Stored records
════════════════════

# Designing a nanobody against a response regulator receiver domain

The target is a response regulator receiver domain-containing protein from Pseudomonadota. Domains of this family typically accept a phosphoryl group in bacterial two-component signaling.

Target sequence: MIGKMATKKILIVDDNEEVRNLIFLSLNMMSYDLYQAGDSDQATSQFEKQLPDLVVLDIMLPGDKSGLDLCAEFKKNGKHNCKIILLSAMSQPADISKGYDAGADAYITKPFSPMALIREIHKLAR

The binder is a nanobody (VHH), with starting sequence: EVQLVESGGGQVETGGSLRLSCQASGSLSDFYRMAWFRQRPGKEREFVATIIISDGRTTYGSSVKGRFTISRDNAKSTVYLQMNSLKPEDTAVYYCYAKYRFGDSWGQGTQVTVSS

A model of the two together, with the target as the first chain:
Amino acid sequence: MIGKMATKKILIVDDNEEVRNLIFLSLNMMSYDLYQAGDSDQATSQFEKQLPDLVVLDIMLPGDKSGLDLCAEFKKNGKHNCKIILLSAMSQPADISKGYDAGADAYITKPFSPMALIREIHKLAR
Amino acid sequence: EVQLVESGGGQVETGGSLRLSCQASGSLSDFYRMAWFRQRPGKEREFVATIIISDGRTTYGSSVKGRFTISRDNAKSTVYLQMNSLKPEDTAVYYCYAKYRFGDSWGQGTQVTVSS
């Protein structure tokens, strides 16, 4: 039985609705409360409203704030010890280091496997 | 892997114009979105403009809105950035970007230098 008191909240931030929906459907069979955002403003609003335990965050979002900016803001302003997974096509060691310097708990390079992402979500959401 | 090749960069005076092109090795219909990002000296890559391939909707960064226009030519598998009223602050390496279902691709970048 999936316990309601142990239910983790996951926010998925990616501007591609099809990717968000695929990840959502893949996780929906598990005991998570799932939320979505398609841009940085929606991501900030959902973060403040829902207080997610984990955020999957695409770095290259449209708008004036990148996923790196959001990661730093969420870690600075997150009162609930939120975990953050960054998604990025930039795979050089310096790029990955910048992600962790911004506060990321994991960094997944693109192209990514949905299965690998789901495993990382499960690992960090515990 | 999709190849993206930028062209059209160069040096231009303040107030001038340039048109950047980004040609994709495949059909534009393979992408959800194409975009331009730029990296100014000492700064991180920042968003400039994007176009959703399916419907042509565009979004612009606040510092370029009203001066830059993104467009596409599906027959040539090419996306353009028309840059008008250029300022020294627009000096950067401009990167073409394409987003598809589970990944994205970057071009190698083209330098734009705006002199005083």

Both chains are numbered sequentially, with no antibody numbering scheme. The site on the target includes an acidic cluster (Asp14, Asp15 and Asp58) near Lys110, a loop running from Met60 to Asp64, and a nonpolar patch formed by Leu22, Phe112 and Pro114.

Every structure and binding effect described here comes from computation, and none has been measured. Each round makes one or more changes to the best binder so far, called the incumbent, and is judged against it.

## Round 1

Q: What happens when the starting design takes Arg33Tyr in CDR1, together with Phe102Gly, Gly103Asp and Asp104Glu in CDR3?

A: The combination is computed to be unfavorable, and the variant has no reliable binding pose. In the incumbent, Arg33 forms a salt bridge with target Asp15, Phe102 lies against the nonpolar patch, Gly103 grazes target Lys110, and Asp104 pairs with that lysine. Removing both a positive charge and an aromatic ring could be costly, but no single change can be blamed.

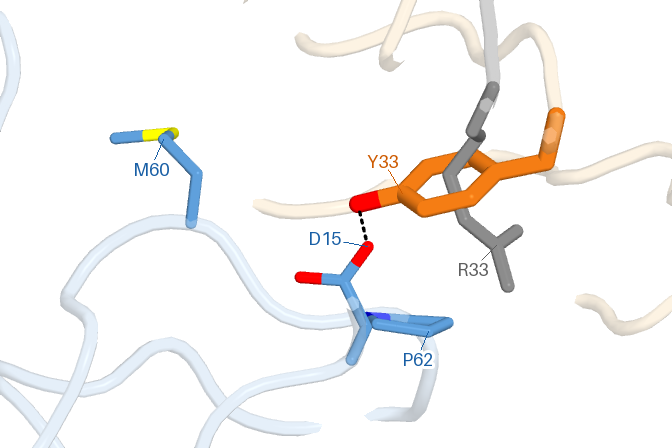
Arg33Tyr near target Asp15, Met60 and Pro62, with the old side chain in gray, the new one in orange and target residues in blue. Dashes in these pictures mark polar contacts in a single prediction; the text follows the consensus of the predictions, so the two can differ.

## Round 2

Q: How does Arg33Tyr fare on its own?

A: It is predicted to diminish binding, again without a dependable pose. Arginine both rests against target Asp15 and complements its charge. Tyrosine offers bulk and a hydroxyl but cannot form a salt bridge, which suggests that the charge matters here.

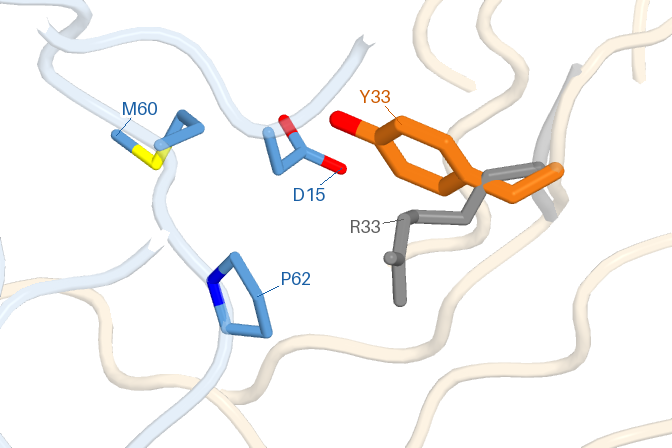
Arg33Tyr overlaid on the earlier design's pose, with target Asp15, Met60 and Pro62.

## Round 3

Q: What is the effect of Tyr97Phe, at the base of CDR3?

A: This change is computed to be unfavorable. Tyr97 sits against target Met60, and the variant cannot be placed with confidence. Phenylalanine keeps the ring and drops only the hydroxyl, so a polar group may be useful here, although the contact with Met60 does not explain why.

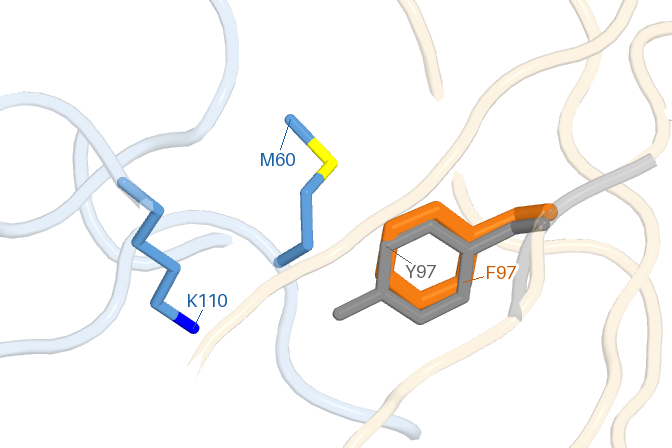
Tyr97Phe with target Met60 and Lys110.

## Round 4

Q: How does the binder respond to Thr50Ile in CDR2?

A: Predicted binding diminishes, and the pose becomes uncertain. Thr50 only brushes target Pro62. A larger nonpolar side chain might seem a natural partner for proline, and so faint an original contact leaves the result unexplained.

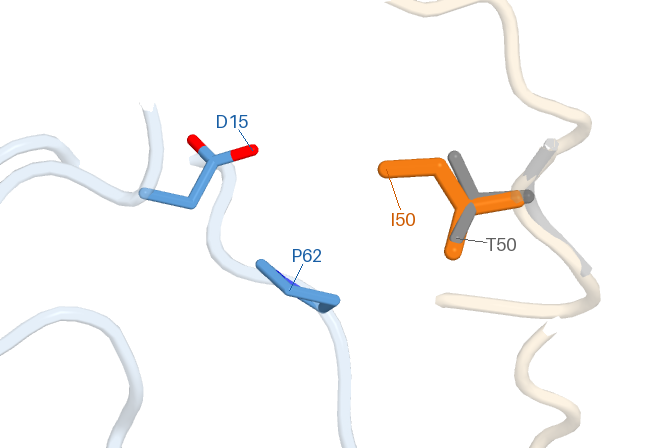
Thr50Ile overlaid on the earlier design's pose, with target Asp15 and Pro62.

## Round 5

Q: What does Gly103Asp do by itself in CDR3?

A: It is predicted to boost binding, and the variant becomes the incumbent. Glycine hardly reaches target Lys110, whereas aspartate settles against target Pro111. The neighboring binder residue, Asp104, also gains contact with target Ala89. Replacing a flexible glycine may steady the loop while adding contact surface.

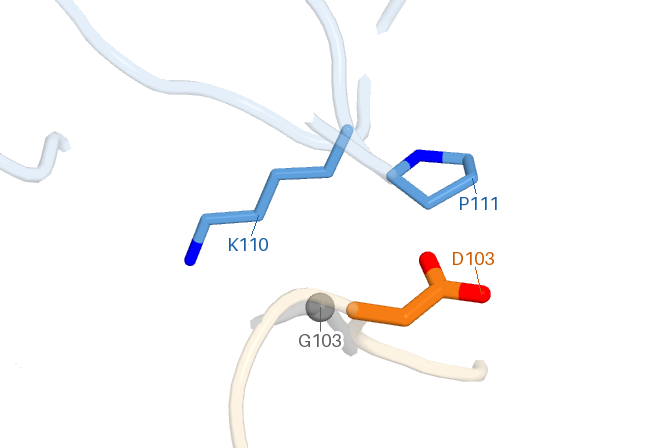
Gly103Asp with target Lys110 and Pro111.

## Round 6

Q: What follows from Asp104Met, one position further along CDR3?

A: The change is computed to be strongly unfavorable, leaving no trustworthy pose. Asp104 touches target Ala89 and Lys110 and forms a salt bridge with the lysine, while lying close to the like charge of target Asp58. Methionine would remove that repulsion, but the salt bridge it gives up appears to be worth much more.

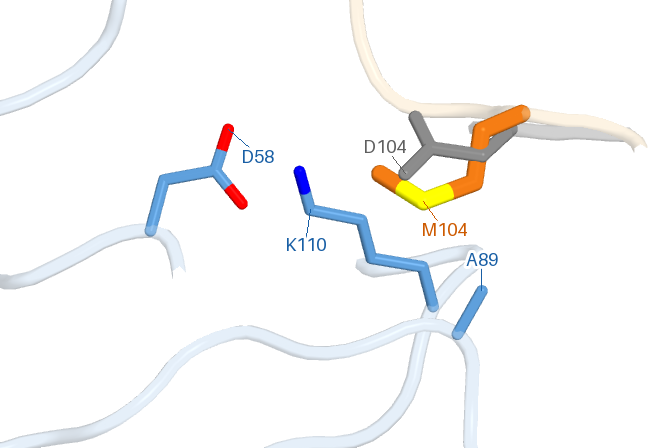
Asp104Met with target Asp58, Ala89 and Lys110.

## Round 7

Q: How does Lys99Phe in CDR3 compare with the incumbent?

════════════════════

* **What is expected**
Write out the data once more exactly, omitting the pictures.

* **Exercise answer**
# Designing a nanobody against a response regulator receiver domain

The target is a response regulator receiver domain-containing protein from Pseudomonadota. Domains of this family typically accept a phosphoryl group in bacterial two-component signaling.

Target sequence: MIGKMATKKILIVDDNEEVRNLIFLSLNMMSYDLYQAGDSDQATSQFEKQLPDLVVLDIMLPGDKSGLDLCAEFKKNGKHNCKIILLSAMSQPADISKGYDAGADAYITKPFSPMALIREIHKLAR

The binder is a nanobody (VHH), with starting sequence: EVQLVESGGGQVETGGSLRLSCQASGSLSDFYRMAWFRQRPGKEREFVATIIISDGRTTYGSSVKGRFTISRDNAKSTVYLQMNSLKPEDTAVYYCYAKYRFGDSWGQGTQVTVSS

A model of the two together, with the target as the first chain:
Amino acid sequence: MIGKMATKKILIVDDNEEVRNLIFLSLNMMSYDLYQAGDSDQATSQFEKQLPDLVVLDIMLPGDKSGLDLCAEFKKNGKHNCKIILLSAMSQPADISKGYDAGADAYITKPFSPMALIREIHKLAR
Amino acid sequence: EVQLVESGGGQVETGGSLRLSCQASGSLSDFYRMAWFRQRPGKEREFVATIIISDGRTTYGSSVKGRFTISRDNAKSTVYLQMNSLKPEDTAVYYCYAKYRFGDSWGQGTQVTVSS
């Protein structure tokens, strides 16, 4: 039985609705409360409203704030010890280091496997 | 892997114009979105403009809105950035970007230098 008191909240931030929906459907069979955002403003609003335990965050979002900016803001302003997974096509060691310097708990390079992402979500959401 | 090749960069005076092109090795219909990002000296890559391939909707960064226009030519598998009223602050390496279902691709970048 999936316990309601142990239910983790996951926010998925990616501007591609099809990717968000695929990840959502893949996780929906598990005991998570799932939320979505398609841009940085929606991501900030959902973060403040829902207080997610984990955020999957695409770095290259449209708008004036990148996923790196959001990661730093969420870690600075997150009162609930939120975990953050960054998604990025930039795979050089310096790029990955910048992600962790911004506060990321994991960094997944693109192209990514949905299965690998789901495993990382499960690992960090515990 | 999709190849993206930028062209059209160069040096231009303040107030001038340039048109950047980004040609994709495949059909534009393979992408959800194409975009331009730029990296100014000492700064991180920042968003400039994007176009959703399916419907042509565009979004612009606040510092370029009203001066830059993104467009596409599906027959040539090419996306353009028309840059008008250029300022020294627009000096950067401009990167073409394409987003598809589970990944994205970057071009190698083209330098734009705006002199005083």

Both chains are numbered sequentially, with no antibody numbering scheme. The site on the target includes an acidic cluster (Asp14, Asp15 and Asp58) near Lys110, a loop running from Met60 to Asp64, and a nonpolar patch formed by Leu22, Phe112 and Pro114.

Every structure and binding effect described here comes from computation, and none has been measured. Each round makes one or more changes to the best binder so far, called the incumbent, and is judged against it.

## Round 1

Q: What happens when the starting design takes Arg33Tyr in CDR1, together with Phe102Gly, Gly103Asp and Asp104Glu in CDR3?

A: The combination is computed to be unfavorable, and the variant has no reliable binding pose. In the incumbent, Arg33 forms a salt bridge with target Asp15, Phe102 lies against the nonpolar patch, Gly103 grazes target Lys110, and Asp104 pairs with that lysine. Removing both a positive charge and an aromatic ring could be costly, but no single change can be blamed.

Arg33Tyr near target Asp15, Met60 and Pro62, with the old side chain in gray, the new one in orange and target residues in blue. Dashes in these pictures mark polar contacts in a single prediction; the text follows the consensus of the predictions, so the two can differ.

## Round 2

Q: How does Arg33Tyr fare on its own?

A: It is predicted to diminish binding, again without a dependable pose. Arginine both rests against target Asp15 and complements its charge. Tyrosine offers bulk and a hydroxyl but cannot form a salt bridge, which suggests that the charge matters here.

Arg33Tyr overlaid on the earlier design's pose, with target Asp15, Met60 and Pro62.

## Round 3

Q: What is the effect of Tyr97Phe, at the base of CDR3?

A: This change is computed to be unfavorable. Tyr97 sits against target Met60, and the variant cannot be placed with confidence. Phenylalanine keeps the ring and drops only the hydroxyl, so a polar group may be useful here, although the contact with Met60 does not explain why.

Tyr97Phe with target Met60 and Lys110.

## Round 4

Q: How does the binder respond to Thr50Ile in CDR2?

A: Predicted binding diminishes, and the pose becomes uncertain. Thr50 only brushes target Pro62. A larger nonpolar side chain might seem a natural partner for proline, and so faint an original contact leaves the result unexplained.

Thr50Ile overlaid on the earlier design's pose, with target Asp15 and Pro62.

## Round 5

Q: What does Gly103Asp do by itself in CDR3?

A: It is predicted to boost binding, and the variant becomes the incumbent. Glycine hardly reaches target Lys110, whereas aspartate settles against target Pro111. The neighboring binder residue, Asp104, also gains contact with target Ala89. Replacing a flexible glycine may steady the loop while adding contact surface.

Gly103Asp with target Lys110 and Pro111.

## Round 6

Q: What follows from Asp104Met, one position further along CDR3?

A: The change is computed to be strongly unfavorable, leaving no trustworthy pose. Asp104 touches target Ala89 and Lys110 and forms a salt bridge with the lysine, while lying close to the like charge of target Asp58. Methionine would remove that repulsion, but the salt bridge it gives up appears to be worth much more.

Asp104Met with target Asp58, Ala89 and Lys110.

## Round 7

Q: How does Lys99Phe in CDR3 compare with the incumbent?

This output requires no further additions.